Any health care overhaul voted on in Congress must be budget-neutral in total to earn my support. Our nation is faced with an $11 trillion national debt, and we are issuing new annual federal deficits at record speed – more than $1 billion per week in new government debt so far this year. Health care reform must be fiscally-responsible. Fortunately, many solutions exist, and efficiencies can be made to streamline the system and minimize taxpayer costs on expenses like prescription drugs.
I don’t know if Congress will drop the proposal we have today in favor of a good bill I can support, but I hope so. I would very much like to vote for a bill that would expand access to health care providers in the rural Eighth Congressional District, put more medical professionals to work in our Southern Missouri communities, and give pharmacists and their customers lower-cost options for the medicines they use to treat illnesses and conditions. I’ve seen enough medical invoices, talked to enough Missourians, and held enough meetings with providers to know the system needs improvements – cost savings that make health care and prescription drugs more available by making them more affordable.
Furthermore, the proposals on the table today don’t start offering Americans any new health care options for several years. There is no reason we cannot begin instituting cost-saving reforms today – and pass a bill to that effect now.
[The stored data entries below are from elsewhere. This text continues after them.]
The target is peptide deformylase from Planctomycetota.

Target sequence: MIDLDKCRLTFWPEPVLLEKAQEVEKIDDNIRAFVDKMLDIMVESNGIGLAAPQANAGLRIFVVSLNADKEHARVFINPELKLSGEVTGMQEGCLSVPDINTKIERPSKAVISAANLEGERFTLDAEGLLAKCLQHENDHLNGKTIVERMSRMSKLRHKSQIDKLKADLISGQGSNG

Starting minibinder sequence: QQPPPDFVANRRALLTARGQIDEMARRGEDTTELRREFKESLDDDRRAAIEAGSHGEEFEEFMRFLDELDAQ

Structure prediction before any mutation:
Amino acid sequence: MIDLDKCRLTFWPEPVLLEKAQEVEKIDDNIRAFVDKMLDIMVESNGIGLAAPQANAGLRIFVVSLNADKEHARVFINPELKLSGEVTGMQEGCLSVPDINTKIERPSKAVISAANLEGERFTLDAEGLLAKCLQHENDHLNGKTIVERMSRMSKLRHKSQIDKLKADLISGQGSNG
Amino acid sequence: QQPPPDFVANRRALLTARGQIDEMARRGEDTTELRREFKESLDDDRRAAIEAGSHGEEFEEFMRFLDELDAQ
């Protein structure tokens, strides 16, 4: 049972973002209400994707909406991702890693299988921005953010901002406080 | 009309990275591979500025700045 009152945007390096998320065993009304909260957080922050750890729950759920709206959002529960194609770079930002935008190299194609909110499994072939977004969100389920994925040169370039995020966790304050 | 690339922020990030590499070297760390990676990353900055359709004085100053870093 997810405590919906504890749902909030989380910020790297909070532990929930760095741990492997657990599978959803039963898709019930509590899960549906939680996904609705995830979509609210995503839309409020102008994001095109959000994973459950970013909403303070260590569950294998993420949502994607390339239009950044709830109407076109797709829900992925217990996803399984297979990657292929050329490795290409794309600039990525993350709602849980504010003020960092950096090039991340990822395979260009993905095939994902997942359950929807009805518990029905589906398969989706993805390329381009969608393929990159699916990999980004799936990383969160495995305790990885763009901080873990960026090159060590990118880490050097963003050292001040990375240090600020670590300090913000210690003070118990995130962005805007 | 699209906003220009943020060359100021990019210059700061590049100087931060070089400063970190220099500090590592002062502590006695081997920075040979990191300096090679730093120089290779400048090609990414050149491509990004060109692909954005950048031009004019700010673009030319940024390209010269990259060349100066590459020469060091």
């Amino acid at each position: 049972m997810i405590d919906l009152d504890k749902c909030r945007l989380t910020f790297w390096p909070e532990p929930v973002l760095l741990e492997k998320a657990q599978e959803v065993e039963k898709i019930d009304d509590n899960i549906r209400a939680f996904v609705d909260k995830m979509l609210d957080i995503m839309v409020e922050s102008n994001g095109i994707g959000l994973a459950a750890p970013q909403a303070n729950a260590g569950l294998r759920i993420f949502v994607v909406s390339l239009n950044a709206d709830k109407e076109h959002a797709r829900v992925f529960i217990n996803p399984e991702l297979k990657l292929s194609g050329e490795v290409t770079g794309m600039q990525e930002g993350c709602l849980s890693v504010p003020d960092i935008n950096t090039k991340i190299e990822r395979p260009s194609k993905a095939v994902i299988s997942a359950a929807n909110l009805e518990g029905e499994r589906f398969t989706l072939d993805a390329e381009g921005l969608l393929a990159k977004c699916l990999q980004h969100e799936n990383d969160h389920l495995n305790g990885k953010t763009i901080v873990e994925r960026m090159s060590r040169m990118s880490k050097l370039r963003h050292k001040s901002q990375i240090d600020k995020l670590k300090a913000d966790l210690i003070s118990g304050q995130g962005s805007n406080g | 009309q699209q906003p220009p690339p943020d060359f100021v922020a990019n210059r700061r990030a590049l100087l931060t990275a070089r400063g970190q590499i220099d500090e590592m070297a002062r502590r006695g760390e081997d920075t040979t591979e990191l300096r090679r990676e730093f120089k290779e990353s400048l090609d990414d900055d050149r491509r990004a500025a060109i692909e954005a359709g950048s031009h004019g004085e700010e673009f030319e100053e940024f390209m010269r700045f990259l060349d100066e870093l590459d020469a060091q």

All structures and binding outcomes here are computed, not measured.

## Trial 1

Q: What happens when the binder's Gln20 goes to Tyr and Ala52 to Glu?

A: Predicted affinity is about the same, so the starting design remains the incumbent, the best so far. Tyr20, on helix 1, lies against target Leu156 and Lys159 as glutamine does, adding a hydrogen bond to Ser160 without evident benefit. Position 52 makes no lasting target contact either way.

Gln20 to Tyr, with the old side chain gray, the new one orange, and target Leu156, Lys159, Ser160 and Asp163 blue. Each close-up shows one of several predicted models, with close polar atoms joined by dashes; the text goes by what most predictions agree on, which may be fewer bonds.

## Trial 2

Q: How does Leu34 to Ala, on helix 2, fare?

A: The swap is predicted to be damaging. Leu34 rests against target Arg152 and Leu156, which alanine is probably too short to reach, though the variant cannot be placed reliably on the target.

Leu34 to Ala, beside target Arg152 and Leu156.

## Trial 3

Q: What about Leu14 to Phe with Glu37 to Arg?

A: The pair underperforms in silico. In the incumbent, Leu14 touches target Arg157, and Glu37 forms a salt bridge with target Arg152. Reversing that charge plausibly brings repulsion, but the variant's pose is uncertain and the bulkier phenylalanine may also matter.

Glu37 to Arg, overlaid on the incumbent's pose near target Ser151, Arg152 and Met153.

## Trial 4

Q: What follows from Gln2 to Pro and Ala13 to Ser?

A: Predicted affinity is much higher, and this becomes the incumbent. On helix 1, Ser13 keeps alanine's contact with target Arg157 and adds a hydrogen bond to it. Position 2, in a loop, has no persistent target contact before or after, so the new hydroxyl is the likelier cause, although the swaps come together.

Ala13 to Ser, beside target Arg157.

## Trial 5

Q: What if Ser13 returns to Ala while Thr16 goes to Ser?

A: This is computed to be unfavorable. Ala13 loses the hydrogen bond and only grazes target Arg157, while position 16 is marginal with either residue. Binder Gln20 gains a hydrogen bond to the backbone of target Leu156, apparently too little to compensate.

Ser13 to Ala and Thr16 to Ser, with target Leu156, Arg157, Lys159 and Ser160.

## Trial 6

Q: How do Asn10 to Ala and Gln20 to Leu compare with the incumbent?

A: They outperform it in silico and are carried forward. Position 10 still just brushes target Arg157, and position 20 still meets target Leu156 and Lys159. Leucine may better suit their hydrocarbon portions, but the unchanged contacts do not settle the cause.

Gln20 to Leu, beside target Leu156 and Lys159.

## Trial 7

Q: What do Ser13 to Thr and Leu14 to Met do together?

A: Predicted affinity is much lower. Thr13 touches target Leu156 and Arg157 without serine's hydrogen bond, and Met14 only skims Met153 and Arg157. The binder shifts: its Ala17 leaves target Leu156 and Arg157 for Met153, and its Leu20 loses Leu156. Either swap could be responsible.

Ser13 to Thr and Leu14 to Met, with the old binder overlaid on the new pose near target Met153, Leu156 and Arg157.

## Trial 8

Many opportunities exist to find savings; prescription drug negotiation, authorization of more generic medicines, insurance reforms, and new efficiencies that also preserve Medicare benefits.
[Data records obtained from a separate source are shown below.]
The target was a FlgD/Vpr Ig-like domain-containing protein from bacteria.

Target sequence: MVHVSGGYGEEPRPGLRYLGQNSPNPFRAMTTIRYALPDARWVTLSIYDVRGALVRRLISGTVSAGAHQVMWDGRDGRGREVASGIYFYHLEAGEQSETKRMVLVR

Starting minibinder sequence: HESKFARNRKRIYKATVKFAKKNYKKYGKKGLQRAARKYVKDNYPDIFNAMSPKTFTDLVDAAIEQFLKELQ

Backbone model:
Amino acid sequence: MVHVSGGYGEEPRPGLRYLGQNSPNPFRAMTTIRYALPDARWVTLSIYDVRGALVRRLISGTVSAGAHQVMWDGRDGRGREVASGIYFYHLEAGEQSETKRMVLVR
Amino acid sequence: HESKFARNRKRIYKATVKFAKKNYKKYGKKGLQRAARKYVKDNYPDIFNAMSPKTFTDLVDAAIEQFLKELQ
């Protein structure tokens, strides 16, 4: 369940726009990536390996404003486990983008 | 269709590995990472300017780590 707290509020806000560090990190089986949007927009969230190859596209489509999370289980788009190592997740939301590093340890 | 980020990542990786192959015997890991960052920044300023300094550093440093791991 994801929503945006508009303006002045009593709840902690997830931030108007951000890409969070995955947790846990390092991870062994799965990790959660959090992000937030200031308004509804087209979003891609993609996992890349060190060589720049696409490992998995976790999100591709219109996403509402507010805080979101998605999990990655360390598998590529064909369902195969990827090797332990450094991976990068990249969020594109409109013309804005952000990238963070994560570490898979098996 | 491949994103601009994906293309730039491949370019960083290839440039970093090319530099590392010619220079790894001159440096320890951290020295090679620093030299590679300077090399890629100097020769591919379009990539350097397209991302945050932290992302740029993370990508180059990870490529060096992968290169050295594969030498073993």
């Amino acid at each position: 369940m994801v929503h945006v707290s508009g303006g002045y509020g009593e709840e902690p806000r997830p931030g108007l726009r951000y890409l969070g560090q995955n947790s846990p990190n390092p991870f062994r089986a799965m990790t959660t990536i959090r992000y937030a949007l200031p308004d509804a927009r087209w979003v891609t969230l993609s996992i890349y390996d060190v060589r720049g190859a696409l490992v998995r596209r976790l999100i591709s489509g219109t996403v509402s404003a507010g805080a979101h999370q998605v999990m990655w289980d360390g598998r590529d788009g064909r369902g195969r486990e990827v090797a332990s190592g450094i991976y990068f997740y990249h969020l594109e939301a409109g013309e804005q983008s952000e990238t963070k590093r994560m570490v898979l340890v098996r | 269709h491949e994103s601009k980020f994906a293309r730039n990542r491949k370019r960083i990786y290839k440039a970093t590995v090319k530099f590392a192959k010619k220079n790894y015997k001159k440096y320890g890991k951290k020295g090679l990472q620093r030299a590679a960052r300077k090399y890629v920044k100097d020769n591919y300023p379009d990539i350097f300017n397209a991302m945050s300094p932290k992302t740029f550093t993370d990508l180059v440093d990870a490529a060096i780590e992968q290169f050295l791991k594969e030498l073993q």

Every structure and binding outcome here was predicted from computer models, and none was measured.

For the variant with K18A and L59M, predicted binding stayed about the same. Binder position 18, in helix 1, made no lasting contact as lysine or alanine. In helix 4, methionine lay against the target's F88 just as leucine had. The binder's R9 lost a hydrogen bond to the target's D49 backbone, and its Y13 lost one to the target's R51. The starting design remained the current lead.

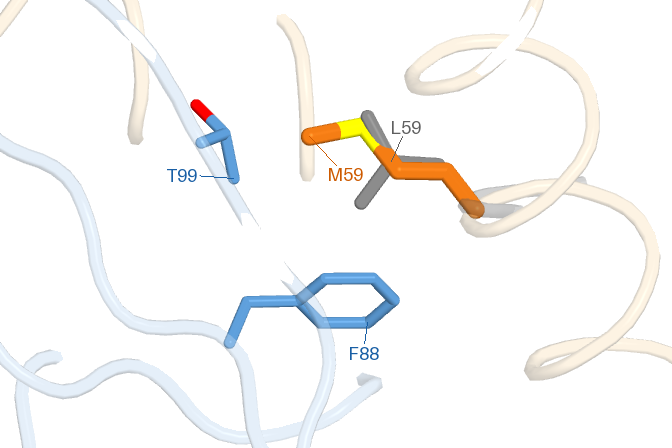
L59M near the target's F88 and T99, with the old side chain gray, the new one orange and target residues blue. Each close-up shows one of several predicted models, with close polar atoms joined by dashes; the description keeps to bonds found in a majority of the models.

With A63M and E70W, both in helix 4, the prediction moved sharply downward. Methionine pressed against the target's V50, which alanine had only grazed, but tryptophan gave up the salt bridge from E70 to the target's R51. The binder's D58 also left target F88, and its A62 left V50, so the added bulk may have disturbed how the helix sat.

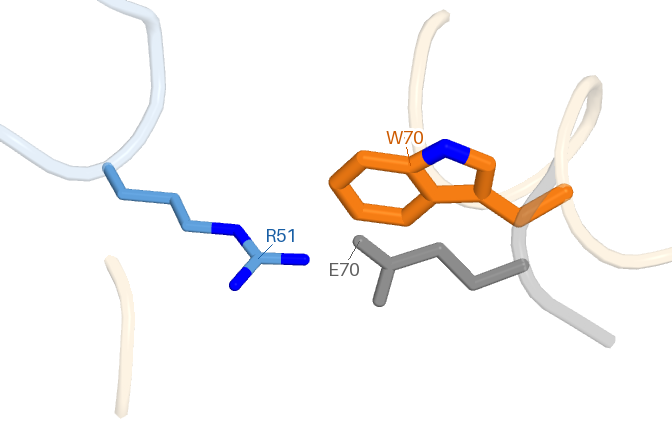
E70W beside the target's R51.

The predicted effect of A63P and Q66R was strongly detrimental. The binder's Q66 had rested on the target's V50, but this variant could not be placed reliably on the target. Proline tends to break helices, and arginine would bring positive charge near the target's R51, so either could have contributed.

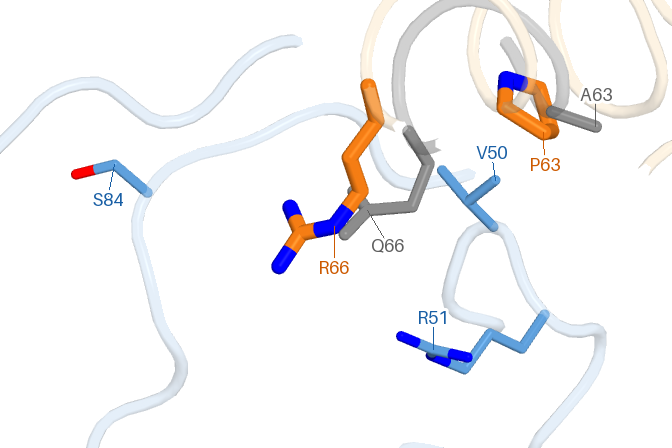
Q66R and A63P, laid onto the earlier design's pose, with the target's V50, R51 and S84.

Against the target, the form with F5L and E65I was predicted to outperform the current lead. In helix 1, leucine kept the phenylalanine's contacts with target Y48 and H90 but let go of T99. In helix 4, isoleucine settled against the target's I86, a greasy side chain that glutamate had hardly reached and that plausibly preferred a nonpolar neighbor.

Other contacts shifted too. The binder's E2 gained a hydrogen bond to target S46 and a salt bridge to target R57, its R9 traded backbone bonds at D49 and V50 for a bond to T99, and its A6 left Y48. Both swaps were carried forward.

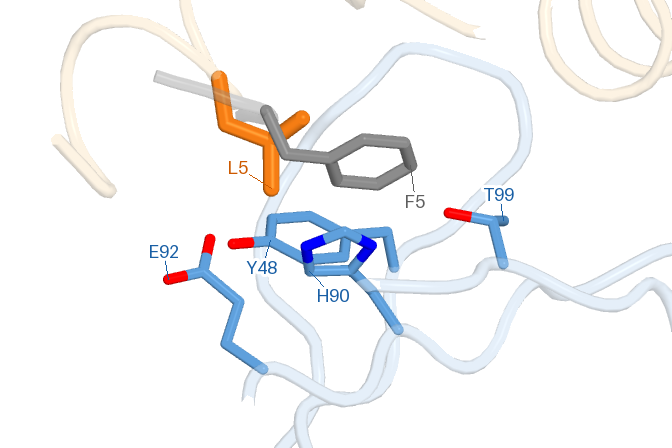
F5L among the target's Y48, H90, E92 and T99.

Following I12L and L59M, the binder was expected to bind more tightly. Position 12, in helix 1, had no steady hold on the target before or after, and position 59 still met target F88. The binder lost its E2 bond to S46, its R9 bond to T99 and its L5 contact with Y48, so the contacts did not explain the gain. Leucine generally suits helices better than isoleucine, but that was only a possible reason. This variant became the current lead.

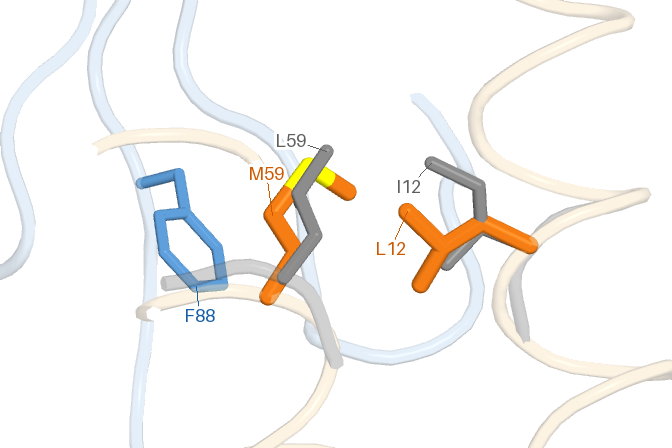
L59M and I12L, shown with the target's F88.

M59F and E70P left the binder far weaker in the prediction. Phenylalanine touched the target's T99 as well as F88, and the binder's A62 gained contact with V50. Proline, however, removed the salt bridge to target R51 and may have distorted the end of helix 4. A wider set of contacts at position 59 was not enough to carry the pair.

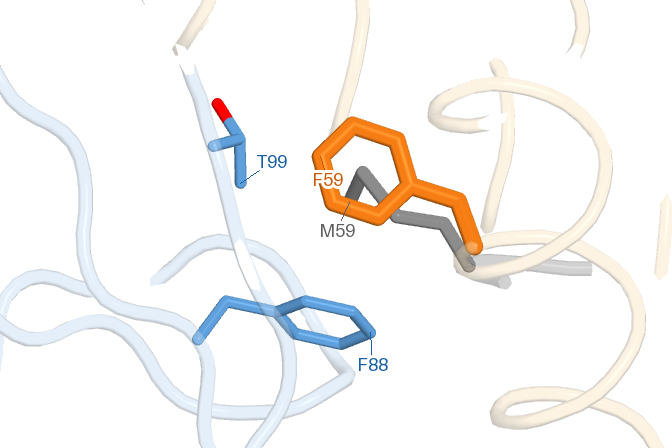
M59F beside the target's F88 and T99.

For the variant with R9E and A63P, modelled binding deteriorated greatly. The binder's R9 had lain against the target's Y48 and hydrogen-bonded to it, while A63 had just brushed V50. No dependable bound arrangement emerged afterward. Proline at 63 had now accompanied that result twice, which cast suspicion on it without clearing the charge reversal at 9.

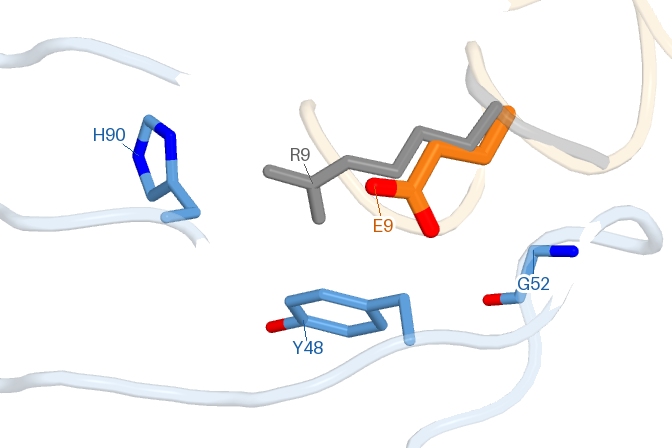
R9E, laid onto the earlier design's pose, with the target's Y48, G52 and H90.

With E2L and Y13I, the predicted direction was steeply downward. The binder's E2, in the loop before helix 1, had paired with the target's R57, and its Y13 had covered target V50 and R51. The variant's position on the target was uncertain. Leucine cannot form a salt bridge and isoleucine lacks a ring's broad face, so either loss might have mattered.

The pharmaceutical companies in the Fortune 500 earn enormous profits, which are proof to me that we can afford – as a nation – to negotiate a better deal on health care.
President Obama’s speech to Congress and the nation on health care earlier this month was a good step toward a compromise – but it was only a speech. The real work must be done in the committee rooms in the U.S. House of Representatives and the U.S. Senate. Both Republicans and Democrats should be involved in this discussion, and we should have the good sense to work in good faith.
The American people are tired of two things – big government’s intrusion into the daily lives of citizens and the image of politicians standing over a table and bickering, rather than sitting down at that same table and working. Health care shows how these problems are linked: when one party runs off to write its own bill, it takes pet projects and special interests along for the ride.
If it were up to me, we wouldn’t have those discussions in Congress at all; we would all come down to Southern Missouri, sit at the kitchen table of a family, young or old, struggling with the costs and challenges of medical care, and we would resolve to stay there until we came up with reform legislation that would truly improve that family’s chances of getting quality health care at an affordable price, without breaking their budget and their spirit, without taking health care away from anyone else. Special interests need not be invited.
Anyone in Washington who thinks that idea wouldn’t work is welcome to come to our part of the country for dinner and prove me wrong.”